Technology

A well’s headshot

Pandion Energy shows how data resulting from the Released Wells Initiative can be used to further investigate reservoir quality in the Cara discovery.
Cutting photos stacked along the 36/7-4 well path. Image kindly provided by Pandion Energy.

How often do you see a stack of hundreds of cutting photos along a well path, thereby allowing you to distinguish the main formation boundaries in the well with one blink of the eye?

During a talk at #DIGEX2021 yesterday, Kine Johanne Årdal from Pandion Energy presented how her company and partners DNO and Spirit have embarked on a project to make optimal use of the data that are becoming available as part of the Released Wells Initiative.

The “Released Wells Initiative – digital cuttings project” is a major undertaking whereby around 600,000 cuttings samples from all released Norwegian E&P wells are subjected to non-destructive analyses in order to determine the mineral composition (XRF) and white light and UV light photography. In addition, a limited number of cuttings are subjected to destructive analyses. These include QemScan, TOC and XRD and are currently making up about five percent of the wells (75). Read more about the project here.

Play with the data

As Kine highlighted at the start of her talk, given the major amount and variety of data, the first challenge was to create a platform that brings all of this together, enabling the explorationists to do what they are supposed to do: play with the data. This is why the consortium teamed up with Technology provider Itera to build a viewing and data manipulation tool called wellify.

In a demo delivered during the talk, Kine subsequently demonstrated that her team is now able to use the data in a way that enables them to quickly gain an overview of the well in question and then zoom in to the problem at hand.

The Cara discovery

The case study presented was about the Cara discovery in the North Sea (now Duva field). The discovery well (36/7-4) was drilled in 2016 and penetrated two Lower Cretaceous sandstones of the Agat Formation.
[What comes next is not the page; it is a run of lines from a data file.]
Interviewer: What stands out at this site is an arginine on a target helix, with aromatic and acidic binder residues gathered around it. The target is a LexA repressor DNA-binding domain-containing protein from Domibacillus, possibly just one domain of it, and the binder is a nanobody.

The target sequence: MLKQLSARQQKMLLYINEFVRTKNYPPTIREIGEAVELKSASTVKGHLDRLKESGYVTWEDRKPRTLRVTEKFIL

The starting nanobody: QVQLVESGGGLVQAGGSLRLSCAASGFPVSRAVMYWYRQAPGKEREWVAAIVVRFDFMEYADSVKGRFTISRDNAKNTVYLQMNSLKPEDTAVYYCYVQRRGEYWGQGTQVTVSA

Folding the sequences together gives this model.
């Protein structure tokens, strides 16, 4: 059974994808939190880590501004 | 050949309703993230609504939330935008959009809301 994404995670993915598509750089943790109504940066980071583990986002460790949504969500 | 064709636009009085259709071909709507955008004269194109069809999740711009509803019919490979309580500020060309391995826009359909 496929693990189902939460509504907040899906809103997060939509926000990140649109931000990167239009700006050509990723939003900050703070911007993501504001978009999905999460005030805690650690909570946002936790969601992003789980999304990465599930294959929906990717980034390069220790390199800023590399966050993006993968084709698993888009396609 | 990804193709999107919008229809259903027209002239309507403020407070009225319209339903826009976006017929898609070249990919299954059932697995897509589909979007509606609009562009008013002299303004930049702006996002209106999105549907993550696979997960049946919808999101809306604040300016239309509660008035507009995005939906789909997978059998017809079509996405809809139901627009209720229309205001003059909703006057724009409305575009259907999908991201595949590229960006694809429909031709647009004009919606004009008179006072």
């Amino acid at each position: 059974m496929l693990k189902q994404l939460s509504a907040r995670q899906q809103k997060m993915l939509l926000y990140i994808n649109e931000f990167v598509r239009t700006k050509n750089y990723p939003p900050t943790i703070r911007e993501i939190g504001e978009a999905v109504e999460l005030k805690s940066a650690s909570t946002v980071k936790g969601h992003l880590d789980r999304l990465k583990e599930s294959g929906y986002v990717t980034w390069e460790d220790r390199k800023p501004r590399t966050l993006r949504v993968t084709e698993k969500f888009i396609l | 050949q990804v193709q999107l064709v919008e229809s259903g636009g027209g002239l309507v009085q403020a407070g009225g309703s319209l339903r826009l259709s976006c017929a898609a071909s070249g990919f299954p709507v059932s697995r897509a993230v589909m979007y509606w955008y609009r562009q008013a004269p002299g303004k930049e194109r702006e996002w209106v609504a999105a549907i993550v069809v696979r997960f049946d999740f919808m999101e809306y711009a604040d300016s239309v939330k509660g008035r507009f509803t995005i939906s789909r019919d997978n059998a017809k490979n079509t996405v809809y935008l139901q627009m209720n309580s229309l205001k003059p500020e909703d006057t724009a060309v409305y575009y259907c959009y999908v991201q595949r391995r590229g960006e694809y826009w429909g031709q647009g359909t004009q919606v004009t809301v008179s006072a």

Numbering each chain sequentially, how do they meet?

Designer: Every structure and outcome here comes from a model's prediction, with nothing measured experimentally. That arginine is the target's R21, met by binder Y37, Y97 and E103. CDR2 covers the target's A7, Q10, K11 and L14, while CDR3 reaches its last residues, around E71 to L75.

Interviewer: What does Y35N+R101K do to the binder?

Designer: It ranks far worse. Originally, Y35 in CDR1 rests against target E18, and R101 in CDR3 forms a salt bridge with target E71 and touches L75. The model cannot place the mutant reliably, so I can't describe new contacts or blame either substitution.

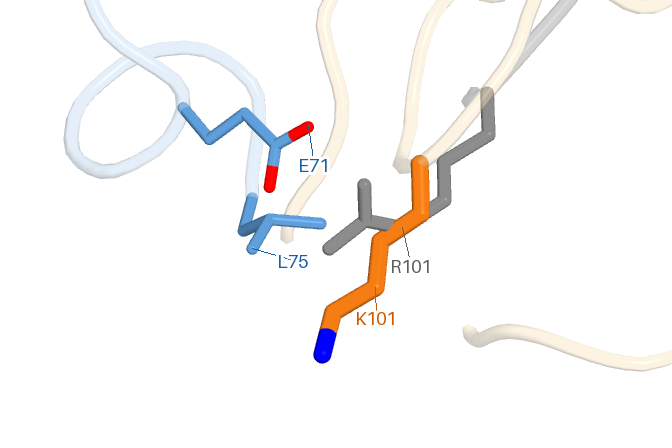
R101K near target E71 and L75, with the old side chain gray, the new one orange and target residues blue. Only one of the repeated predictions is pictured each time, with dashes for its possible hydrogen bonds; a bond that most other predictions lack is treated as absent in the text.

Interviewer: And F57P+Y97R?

An earlier well had penetrated the same succession a little bit more downdip in 2002 but was found dry. The central question the team faced was why the lower reservoir exhibited poorer reservoir quality than the upper reservoir.

Now, based on the cuttings photos, it doesn’t need an expert eye to note the difference in colour of the upper and lower Agat sand. Whilst the upper sand is off-white, the lower one has a clear greenish tint. Kine subsequently illustrated what the likely mineralogical characteristics are that explain the difference in colour between the sands.

Plotting the major elements and QemScan results (not shown here), it was clear that iron oxide concentrations (hematite) are significantly higher in the lower than in the upper sands, as well as smectite and chlorite. Based on these observations, it is now looking likely that these minerals are the key to the poorer reservoir characteristics of the lower Agat sand.